Transcribe everything in the listing as written, and let no image into the copy.
*** Input records
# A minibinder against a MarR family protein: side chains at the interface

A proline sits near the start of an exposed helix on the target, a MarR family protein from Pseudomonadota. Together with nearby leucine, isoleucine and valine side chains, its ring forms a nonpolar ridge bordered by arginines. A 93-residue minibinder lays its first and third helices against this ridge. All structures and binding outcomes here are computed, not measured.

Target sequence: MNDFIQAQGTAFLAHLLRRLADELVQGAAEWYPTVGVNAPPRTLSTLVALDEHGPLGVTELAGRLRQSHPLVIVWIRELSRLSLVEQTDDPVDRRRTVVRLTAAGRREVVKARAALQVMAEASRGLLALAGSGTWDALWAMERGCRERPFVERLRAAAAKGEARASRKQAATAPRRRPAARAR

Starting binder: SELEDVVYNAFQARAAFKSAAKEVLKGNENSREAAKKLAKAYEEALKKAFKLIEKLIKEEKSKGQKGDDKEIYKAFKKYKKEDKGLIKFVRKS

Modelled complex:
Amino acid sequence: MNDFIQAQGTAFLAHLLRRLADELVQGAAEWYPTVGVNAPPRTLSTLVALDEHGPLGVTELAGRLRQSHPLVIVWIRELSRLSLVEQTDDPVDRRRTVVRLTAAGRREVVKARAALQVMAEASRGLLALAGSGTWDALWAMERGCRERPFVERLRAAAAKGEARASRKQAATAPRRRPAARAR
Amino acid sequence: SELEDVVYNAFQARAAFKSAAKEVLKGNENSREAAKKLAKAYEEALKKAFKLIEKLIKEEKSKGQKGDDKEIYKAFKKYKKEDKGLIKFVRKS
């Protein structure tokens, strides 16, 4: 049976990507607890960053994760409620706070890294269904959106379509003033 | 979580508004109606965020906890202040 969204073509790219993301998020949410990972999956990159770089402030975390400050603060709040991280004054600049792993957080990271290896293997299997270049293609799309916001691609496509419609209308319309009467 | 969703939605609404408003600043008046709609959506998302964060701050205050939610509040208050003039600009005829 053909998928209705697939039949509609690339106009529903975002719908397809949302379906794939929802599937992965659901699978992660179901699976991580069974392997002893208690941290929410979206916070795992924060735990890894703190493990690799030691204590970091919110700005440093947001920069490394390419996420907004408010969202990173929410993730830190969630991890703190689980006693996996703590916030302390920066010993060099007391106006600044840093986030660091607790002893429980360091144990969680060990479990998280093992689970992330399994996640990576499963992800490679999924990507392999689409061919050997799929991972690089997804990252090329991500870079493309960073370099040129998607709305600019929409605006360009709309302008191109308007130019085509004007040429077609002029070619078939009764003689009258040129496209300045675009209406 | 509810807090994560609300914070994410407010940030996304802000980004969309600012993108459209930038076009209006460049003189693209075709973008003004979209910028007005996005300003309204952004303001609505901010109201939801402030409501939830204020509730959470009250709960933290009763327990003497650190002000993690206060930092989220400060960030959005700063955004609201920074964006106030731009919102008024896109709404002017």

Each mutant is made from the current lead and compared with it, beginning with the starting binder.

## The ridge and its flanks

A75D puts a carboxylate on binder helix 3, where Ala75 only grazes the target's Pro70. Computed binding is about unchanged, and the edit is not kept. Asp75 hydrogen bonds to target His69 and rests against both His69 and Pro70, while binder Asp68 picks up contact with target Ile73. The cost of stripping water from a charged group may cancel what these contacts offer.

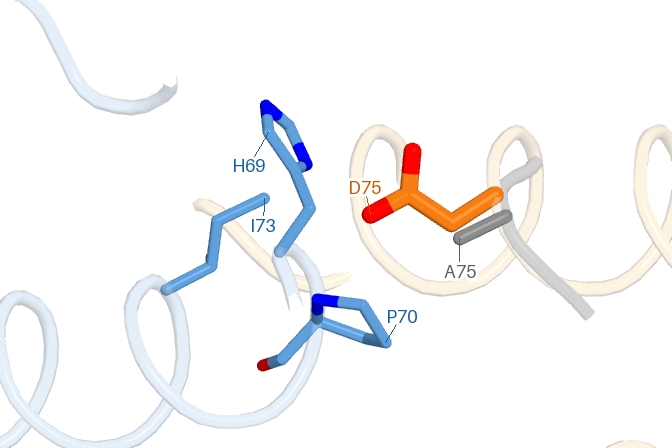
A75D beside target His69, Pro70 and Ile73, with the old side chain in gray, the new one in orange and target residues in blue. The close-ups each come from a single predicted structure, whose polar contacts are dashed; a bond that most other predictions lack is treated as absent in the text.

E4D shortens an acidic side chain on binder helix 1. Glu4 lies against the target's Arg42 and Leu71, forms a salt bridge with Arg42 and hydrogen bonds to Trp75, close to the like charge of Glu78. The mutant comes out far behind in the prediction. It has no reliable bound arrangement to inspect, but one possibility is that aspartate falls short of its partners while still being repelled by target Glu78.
******
■ Result for this task ■
# A minibinder against a MarR family protein: side chains at the interface

A proline sits near the start of an exposed helix on the target, a MarR family protein from Pseudomonadota. Together with nearby leucine, isoleucine and valine side chains, its ring forms a nonpolar ridge bordered by arginines. A 93-residue minibinder lays its first and third helices against this ridge. All structures and binding outcomes here are computed, not measured.

Target sequence: MNDFIQAQGTAFLAHLLRRLADELVQGAAEWYPTVGVNAPPRTLSTLVALDEHGPLGVTELAGRLRQSHPLVIVWIRELSRLSLVEQTDDPVDRRRTVVRLTAAGRREVVKARAALQVMAEASRGLLALAGSGTWDALWAMERGCRERPFVERLRAAAAKGEARASRKQAATAPRRRPAARAR

Starting binder: SELEDVVYNAFQARAAFKSAAKEVLKGNENSREAAKKLAKAYEEALKKAFKLIEKLIKEEKSKGQKGDDKEIYKAFKKYKKEDKGLIKFVRKS

Modelled complex:
Amino acid sequence: MNDFIQAQGTAFLAHLLRRLADELVQGAAEWYPTVGVNAPPRTLSTLVALDEHGPLGVTELAGRLRQSHPLVIVWIRELSRLSLVEQTDDPVDRRRTVVRLTAAGRREVVKARAALQVMAEASRGLLALAGSGTWDALWAMERGCRERPFVERLRAAAAKGEARASRKQAATAPRRRPAARAR
Amino acid sequence: SELEDVVYNAFQARAAFKSAAKEVLKGNENSREAAKKLAKAYEEALKKAFKLIEKLIKEEKSKGQKGDDKEIYKAFKKYKKEDKGLIKFVRKS
């Protein structure tokens, strides 16, 4: 049976990507607890960053994760409620706070890294269904959106379509003033 | 979580508004109606965020906890202040 969204073509790219993301998020949410990972999956990159770089402030975390400050603060709040991280004054600049792993957080990271290896293997299997270049293609799309916001691609496509419609209308319309009467 | 969703939605609404408003600043008046709609959506998302964060701050205050939610509040208050003039600009005829 053909998928209705697939039949509609690339106009529903975002719908397809949302379906794939929802599937992965659901699978992660179901699976991580069974392997002893208690941290929410979206916070795992924060735990890894703190493990690799030691204590970091919110700005440093947001920069490394390419996420907004408010969202990173929410993730830190969630991890703190689980006693996996703590916030302390920066010993060099007391106006600044840093986030660091607790002893429980360091144990969680060990479990998280093992689970992330399994996640990576499963992800490679999924990507392999689409061919050997799929991972690089997804990252090329991500870079493309960073370099040129998607709305600019929409605006360009709309302008191109308007130019085509004007040429077609002029070619078939009764003689009258040129496209300045675009209406 | 509810807090994560609300914070994410407010940030996304802000980004969309600012993108459209930038076009209006460049003189693209075709973008003004979209910028007005996005300003309204952004303001609505901010109201939801402030409501939830204020509730959470009250709960933290009763327990003497650190002000993690206060930092989220400060960030959005700063955004609201920074964006106030731009919102008024896109709404002017």

Each mutant is made from the current lead and compared with it, beginning with the starting binder.

## The ridge and its flanks

A75D puts a carboxylate on binder helix 3, where Ala75 only grazes the target's Pro70. Computed binding is about unchanged, and the edit is not kept. Asp75 hydrogen bonds to target His69 and rests against both His69 and Pro70, while binder Asp68 picks up contact with target Ile73. The cost of stripping water from a charged group may cancel what these contacts offer.

A75D beside target His69, Pro70 and Ile73, with the old side chain in gray, the new one in orange and target residues in blue. The close-ups each come from a single predicted structure, whose polar contacts are dashed; a bond that most other predictions lack is treated as absent in the text.

E4D shortens an acidic side chain on binder helix 1. Glu4 lies against the target's Arg42 and Leu71, forms a salt bridge with Arg42 and hydrogen bonds to Trp75, close to the like charge of Glu78. The mutant comes out far behind in the prediction. It has no reliable bound arrangement to inspect, but one possibility is that aspartate falls short of its partners while still being repelled by target Glu78.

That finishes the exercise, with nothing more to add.